> **WHAT THE TASK ASKS**
Where a line holds the word "reaches", copy it from the records.

──────── GIVEN INFORMATION

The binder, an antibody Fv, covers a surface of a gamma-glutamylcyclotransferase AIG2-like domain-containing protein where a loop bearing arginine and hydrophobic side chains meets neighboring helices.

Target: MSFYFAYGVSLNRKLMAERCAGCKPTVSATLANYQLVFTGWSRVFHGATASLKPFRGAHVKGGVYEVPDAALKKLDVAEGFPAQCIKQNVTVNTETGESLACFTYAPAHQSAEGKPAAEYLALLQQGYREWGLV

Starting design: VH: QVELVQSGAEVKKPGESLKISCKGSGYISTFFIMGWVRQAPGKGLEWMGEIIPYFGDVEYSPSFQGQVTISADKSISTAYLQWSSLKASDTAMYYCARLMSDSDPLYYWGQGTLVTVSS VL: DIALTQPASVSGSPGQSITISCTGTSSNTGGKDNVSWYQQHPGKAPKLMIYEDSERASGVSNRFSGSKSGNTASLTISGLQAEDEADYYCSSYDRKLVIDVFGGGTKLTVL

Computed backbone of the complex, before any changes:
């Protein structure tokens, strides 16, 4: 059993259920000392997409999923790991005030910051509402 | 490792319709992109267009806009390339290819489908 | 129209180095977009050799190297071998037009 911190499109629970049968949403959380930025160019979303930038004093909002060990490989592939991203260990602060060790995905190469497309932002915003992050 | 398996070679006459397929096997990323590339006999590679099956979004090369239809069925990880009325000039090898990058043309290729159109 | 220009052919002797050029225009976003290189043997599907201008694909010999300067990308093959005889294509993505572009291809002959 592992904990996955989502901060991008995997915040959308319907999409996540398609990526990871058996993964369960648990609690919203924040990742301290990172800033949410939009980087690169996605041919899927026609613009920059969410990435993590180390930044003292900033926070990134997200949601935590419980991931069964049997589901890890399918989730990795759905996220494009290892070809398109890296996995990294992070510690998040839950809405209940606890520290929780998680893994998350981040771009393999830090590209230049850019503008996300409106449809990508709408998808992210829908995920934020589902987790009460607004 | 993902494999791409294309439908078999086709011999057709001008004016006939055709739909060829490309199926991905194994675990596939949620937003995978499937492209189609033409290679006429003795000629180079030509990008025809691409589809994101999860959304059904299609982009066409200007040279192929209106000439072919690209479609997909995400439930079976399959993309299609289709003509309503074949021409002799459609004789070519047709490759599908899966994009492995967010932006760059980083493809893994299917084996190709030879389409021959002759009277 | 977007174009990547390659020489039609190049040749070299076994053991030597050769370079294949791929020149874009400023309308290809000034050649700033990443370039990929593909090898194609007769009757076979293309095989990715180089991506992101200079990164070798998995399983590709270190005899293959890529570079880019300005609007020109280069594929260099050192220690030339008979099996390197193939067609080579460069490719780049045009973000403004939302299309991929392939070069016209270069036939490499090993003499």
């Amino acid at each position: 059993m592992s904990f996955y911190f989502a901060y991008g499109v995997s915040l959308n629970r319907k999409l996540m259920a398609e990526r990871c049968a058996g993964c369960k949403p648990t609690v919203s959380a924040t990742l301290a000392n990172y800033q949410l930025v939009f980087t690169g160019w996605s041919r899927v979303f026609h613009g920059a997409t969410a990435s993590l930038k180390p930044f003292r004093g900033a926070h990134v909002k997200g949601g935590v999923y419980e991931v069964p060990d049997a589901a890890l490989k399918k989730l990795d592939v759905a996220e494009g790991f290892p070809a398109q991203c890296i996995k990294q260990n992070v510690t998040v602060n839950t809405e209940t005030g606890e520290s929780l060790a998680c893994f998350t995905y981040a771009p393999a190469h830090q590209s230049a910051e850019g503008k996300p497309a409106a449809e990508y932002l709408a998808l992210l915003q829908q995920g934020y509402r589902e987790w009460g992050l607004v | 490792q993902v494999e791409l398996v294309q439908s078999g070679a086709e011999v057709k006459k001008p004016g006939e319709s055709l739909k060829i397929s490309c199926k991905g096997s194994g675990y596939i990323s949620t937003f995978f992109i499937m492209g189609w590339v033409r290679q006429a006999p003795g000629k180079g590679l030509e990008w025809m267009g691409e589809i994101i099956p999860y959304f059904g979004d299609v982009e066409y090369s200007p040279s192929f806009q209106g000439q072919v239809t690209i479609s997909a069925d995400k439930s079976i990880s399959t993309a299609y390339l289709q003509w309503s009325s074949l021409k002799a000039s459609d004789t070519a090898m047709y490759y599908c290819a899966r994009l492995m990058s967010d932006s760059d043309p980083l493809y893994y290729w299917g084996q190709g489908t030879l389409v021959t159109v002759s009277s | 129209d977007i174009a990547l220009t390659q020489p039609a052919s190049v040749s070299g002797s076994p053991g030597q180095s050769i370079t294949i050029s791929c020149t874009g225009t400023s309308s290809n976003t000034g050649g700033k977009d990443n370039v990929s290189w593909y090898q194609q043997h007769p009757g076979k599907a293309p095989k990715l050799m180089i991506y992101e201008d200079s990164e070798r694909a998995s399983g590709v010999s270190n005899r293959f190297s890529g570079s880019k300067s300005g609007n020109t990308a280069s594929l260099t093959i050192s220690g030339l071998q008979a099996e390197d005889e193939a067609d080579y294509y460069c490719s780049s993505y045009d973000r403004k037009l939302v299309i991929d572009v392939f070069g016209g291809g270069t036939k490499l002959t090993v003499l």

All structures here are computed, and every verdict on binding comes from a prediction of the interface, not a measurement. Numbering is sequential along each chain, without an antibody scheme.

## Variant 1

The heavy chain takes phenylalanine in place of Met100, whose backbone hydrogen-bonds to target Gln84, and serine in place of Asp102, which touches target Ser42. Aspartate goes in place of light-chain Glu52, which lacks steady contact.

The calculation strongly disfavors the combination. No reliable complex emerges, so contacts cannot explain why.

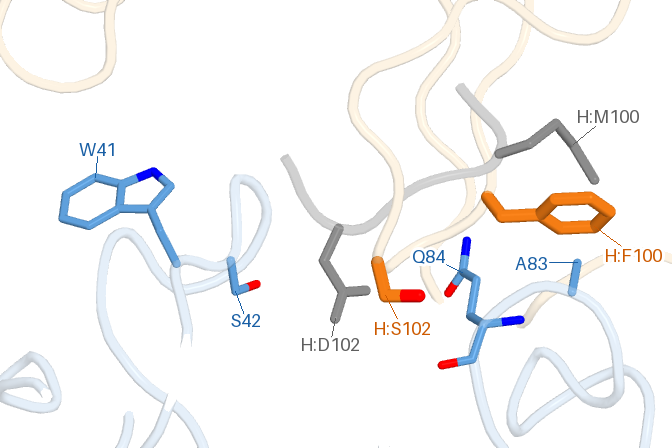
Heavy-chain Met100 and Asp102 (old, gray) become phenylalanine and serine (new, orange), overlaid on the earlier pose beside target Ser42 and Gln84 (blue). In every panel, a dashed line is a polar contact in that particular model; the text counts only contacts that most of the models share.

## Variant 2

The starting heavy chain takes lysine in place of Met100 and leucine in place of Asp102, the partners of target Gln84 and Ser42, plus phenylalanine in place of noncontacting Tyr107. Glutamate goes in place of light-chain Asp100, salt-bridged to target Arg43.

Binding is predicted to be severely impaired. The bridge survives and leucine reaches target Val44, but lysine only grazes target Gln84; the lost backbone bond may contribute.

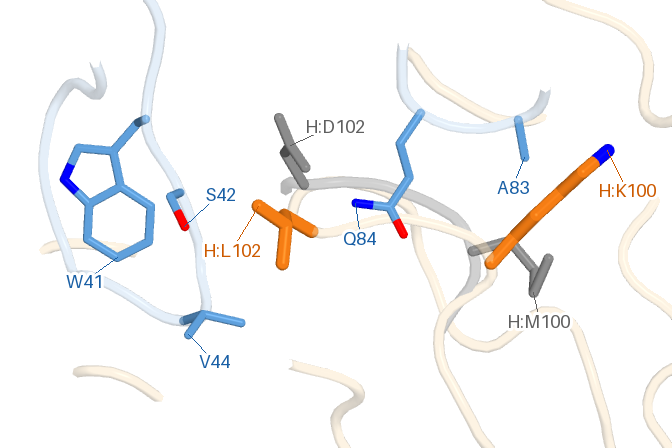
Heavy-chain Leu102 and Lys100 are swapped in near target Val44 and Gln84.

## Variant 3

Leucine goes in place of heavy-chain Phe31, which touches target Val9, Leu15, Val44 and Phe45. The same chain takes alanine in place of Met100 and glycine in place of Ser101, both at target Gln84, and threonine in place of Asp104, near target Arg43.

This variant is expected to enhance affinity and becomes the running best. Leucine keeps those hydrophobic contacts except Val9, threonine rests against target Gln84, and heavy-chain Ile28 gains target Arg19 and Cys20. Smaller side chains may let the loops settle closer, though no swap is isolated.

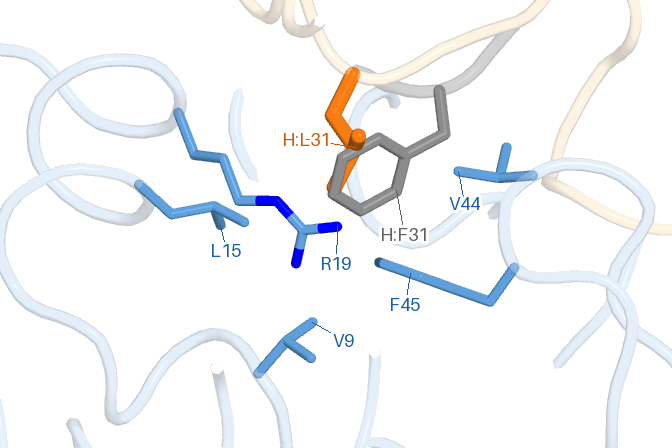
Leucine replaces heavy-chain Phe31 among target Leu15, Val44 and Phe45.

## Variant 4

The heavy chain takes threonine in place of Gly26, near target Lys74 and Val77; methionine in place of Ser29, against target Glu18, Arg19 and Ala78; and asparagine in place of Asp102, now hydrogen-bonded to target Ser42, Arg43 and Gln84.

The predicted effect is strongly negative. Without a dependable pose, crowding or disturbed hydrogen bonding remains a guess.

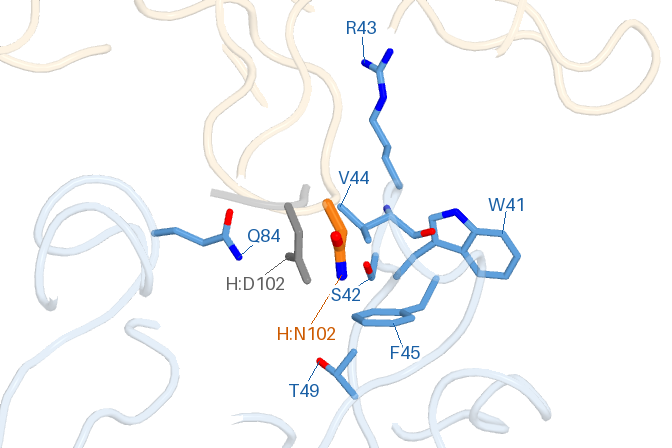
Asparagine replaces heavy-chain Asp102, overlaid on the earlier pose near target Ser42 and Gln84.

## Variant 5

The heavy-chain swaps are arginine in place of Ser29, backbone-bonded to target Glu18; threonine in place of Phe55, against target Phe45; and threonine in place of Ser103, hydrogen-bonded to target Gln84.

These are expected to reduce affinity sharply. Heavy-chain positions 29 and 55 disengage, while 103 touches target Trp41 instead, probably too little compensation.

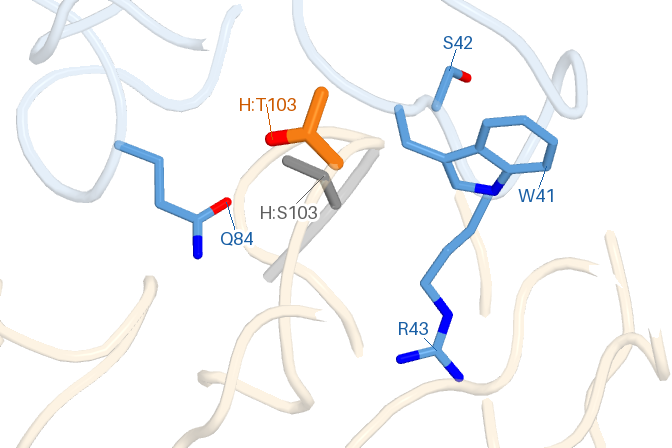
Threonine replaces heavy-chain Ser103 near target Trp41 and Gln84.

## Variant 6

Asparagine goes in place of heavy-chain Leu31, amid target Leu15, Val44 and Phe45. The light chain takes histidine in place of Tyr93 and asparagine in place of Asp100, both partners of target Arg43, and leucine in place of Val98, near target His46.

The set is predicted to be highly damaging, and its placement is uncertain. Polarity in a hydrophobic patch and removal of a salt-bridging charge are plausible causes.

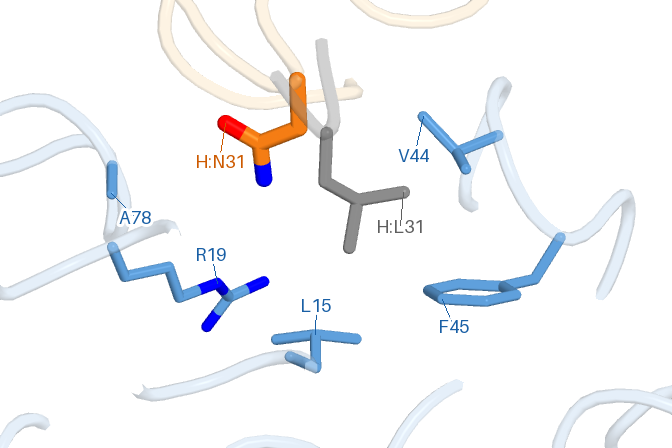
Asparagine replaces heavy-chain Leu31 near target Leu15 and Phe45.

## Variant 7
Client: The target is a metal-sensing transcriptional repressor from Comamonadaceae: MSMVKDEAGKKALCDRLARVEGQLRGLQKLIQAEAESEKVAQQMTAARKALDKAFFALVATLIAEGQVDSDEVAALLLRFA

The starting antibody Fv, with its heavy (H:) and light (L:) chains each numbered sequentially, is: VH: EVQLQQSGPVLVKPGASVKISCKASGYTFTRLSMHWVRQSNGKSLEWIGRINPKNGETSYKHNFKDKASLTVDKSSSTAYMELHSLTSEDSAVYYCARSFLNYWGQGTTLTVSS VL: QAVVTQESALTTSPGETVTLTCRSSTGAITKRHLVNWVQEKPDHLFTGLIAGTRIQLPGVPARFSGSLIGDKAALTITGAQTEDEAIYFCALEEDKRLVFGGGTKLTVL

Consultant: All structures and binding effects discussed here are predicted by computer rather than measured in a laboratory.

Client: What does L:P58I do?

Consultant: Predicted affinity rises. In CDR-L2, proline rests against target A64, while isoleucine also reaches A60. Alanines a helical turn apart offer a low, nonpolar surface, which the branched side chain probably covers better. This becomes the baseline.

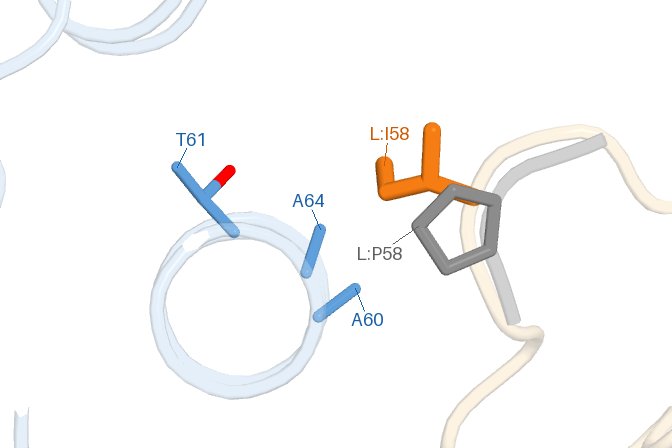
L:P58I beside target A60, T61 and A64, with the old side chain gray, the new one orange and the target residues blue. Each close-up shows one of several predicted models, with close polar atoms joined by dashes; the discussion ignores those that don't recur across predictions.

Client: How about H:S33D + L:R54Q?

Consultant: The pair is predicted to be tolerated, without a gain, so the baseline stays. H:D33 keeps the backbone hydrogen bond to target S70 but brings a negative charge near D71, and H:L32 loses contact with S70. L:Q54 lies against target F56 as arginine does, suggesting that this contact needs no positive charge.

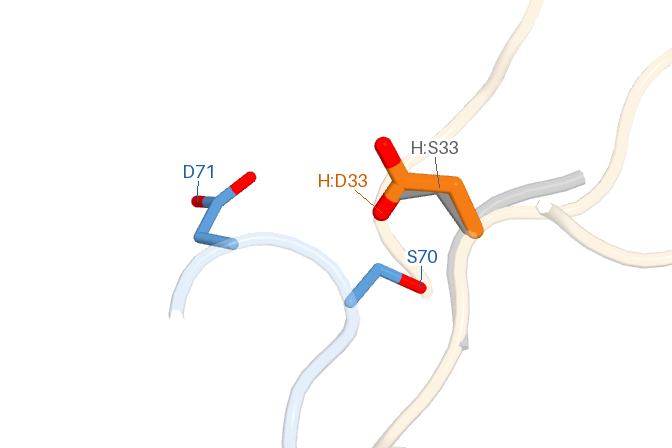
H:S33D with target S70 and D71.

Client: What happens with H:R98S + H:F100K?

────────────────

> **COMPLETED EXERCISE**
Binding is predicted to be severely impaired. The bridge survives and leucine reaches target Val44, but lysine only grazes target Gln84; the lost backbone bond may contribute.
Consultant: Predicted affinity rises. In CDR-L2, proline rests against target A64, while isoleucine also reaches A60. Alanines a helical turn apart offer a low, nonpolar surface, which the branched side chain probably covers better. This becomes the baseline.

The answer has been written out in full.